# [Exercise]
Each line that contains the word "still" counts once; give the total for the records below and nothing else.

Items listed in a dataset:
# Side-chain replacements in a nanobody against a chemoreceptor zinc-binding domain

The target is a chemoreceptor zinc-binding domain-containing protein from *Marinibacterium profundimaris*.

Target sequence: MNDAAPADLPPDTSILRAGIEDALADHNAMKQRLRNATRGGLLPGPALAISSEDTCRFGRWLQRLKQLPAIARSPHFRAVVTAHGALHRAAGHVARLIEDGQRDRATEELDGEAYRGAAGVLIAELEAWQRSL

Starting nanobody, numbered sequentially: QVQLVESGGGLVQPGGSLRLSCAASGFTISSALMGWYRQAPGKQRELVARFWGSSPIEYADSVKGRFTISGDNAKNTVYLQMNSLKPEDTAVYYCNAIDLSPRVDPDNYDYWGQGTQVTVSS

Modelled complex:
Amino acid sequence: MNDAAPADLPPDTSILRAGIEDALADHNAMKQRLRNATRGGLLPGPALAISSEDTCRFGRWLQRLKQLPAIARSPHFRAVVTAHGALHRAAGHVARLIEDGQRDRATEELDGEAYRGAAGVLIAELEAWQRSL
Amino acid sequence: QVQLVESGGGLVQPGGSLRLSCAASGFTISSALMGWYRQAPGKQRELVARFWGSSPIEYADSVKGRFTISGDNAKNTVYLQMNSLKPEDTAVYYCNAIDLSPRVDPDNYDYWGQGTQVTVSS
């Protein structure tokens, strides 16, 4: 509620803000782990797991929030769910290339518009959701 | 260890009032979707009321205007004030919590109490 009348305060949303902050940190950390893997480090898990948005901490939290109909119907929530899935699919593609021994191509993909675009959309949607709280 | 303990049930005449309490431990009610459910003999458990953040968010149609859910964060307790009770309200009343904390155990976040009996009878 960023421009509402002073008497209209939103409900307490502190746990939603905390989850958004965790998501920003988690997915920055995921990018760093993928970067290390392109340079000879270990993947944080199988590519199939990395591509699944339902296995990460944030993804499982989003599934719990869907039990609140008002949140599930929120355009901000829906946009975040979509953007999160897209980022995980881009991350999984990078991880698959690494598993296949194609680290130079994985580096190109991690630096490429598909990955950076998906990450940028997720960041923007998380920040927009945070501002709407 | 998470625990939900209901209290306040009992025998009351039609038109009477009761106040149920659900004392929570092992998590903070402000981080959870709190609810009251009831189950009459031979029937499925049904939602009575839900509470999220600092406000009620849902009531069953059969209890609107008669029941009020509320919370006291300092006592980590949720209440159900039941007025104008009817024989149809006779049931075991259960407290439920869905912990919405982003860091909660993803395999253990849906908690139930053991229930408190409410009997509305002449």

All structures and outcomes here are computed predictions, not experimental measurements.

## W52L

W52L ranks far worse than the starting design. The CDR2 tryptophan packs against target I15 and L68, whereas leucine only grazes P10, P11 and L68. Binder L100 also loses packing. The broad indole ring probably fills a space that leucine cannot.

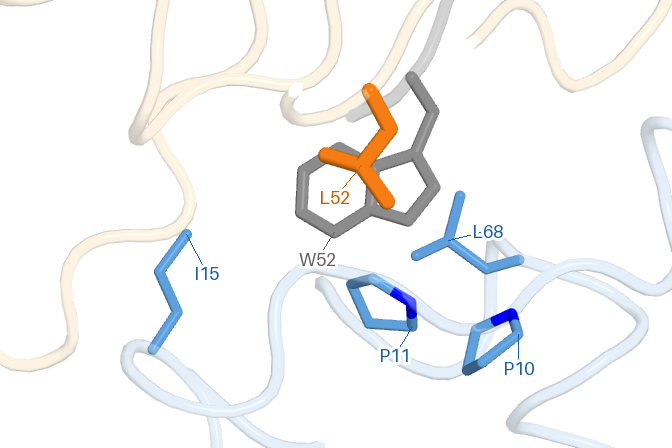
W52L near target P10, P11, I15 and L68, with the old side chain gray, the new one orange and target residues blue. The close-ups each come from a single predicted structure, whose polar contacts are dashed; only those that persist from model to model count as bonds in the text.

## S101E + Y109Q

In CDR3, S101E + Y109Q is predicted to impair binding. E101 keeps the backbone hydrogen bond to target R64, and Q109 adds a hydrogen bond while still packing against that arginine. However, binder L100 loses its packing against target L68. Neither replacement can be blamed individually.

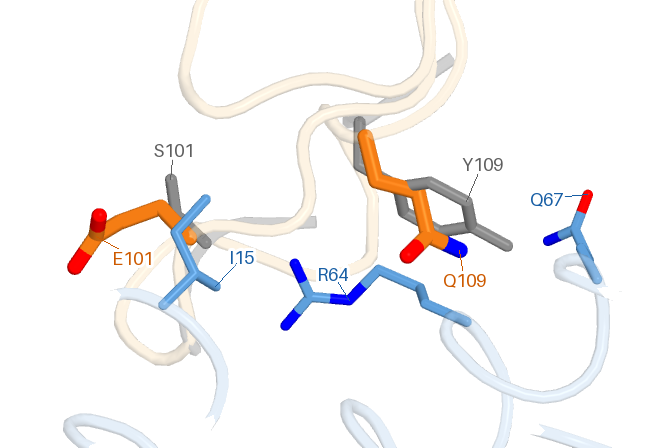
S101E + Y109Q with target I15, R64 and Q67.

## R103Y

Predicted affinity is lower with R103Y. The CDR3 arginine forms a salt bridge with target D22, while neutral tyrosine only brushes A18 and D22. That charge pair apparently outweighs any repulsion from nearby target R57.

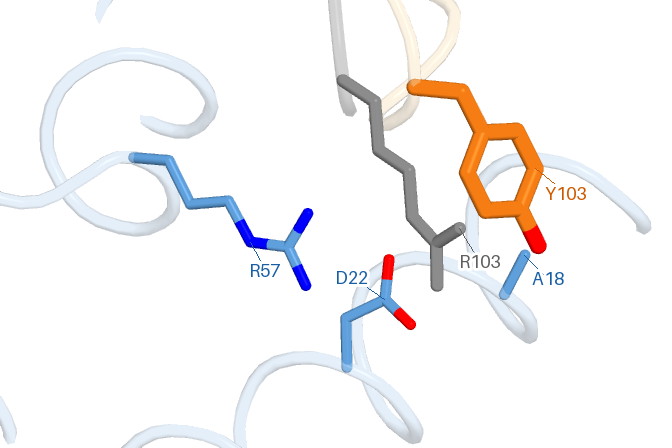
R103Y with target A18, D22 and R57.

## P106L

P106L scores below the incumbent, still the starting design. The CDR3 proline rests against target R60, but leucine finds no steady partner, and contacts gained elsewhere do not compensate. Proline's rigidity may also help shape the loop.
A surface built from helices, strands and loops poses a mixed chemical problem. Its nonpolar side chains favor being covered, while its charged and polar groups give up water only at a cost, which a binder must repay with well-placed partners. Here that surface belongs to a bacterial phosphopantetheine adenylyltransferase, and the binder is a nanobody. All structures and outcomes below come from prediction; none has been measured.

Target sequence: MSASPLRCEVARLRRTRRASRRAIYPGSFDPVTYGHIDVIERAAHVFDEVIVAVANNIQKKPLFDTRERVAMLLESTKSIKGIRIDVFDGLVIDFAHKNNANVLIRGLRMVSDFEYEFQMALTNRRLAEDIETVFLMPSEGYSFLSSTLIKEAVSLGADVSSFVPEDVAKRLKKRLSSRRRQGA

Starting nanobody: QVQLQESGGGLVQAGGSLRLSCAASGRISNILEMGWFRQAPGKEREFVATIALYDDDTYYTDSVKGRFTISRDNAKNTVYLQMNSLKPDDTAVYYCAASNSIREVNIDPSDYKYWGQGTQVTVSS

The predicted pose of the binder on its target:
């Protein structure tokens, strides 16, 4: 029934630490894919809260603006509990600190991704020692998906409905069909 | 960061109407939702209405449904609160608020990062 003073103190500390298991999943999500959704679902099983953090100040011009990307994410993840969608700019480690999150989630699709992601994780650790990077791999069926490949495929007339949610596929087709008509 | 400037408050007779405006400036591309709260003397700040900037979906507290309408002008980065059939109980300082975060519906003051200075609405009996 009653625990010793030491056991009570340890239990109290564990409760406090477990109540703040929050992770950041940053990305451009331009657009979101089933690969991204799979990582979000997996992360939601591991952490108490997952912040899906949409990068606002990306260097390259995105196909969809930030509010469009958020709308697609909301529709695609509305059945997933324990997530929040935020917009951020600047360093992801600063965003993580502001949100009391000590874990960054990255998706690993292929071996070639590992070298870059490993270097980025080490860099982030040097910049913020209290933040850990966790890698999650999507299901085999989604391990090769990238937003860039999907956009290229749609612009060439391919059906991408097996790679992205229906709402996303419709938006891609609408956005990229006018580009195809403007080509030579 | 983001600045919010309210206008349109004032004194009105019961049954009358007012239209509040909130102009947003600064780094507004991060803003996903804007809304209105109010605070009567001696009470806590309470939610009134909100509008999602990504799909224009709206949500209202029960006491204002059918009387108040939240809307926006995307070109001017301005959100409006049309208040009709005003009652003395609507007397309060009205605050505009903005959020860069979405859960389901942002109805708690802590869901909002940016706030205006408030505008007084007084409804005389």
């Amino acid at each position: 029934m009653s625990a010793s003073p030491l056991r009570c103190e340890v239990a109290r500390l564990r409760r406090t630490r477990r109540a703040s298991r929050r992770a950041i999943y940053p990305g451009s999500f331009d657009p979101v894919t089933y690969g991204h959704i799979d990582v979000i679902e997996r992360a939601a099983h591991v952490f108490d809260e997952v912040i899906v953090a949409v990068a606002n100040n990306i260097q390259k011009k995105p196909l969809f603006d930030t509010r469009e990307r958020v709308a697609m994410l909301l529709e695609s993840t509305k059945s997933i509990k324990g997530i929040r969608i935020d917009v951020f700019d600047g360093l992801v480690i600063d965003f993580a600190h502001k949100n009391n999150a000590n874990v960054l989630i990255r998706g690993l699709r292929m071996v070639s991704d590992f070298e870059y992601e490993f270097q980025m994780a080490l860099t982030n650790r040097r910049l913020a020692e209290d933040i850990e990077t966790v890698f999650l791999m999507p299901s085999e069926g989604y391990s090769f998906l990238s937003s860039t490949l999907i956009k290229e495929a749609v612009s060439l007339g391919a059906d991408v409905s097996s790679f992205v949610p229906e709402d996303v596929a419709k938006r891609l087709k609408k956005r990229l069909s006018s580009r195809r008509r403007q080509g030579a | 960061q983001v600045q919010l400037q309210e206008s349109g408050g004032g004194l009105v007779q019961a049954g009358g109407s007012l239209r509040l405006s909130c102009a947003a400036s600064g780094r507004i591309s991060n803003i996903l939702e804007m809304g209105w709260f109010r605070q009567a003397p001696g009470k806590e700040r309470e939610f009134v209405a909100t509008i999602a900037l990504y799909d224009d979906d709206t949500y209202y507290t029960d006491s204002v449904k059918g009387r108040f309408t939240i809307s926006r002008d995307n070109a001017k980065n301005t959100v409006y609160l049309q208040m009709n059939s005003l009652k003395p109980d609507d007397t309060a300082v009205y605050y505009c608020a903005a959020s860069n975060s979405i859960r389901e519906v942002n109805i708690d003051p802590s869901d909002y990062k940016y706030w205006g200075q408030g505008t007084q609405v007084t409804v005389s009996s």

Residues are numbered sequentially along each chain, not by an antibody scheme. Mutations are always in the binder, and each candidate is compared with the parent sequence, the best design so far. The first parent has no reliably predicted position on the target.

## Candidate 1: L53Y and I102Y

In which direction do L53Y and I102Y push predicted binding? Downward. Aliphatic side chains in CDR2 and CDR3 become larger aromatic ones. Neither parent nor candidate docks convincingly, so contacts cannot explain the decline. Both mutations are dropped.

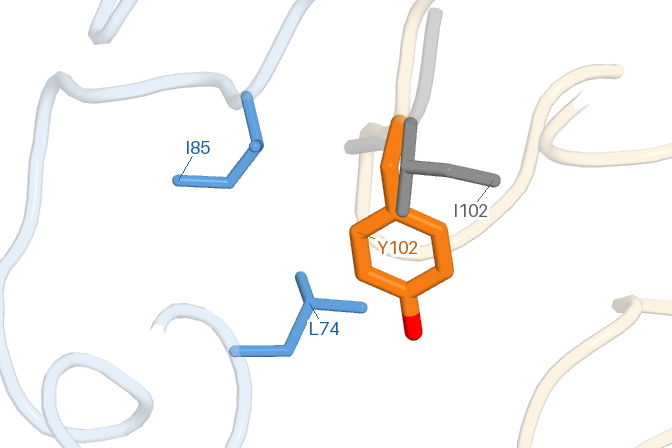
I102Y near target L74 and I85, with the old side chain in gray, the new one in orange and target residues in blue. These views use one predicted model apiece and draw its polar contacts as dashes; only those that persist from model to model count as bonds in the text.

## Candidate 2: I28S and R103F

# [Task answer]
2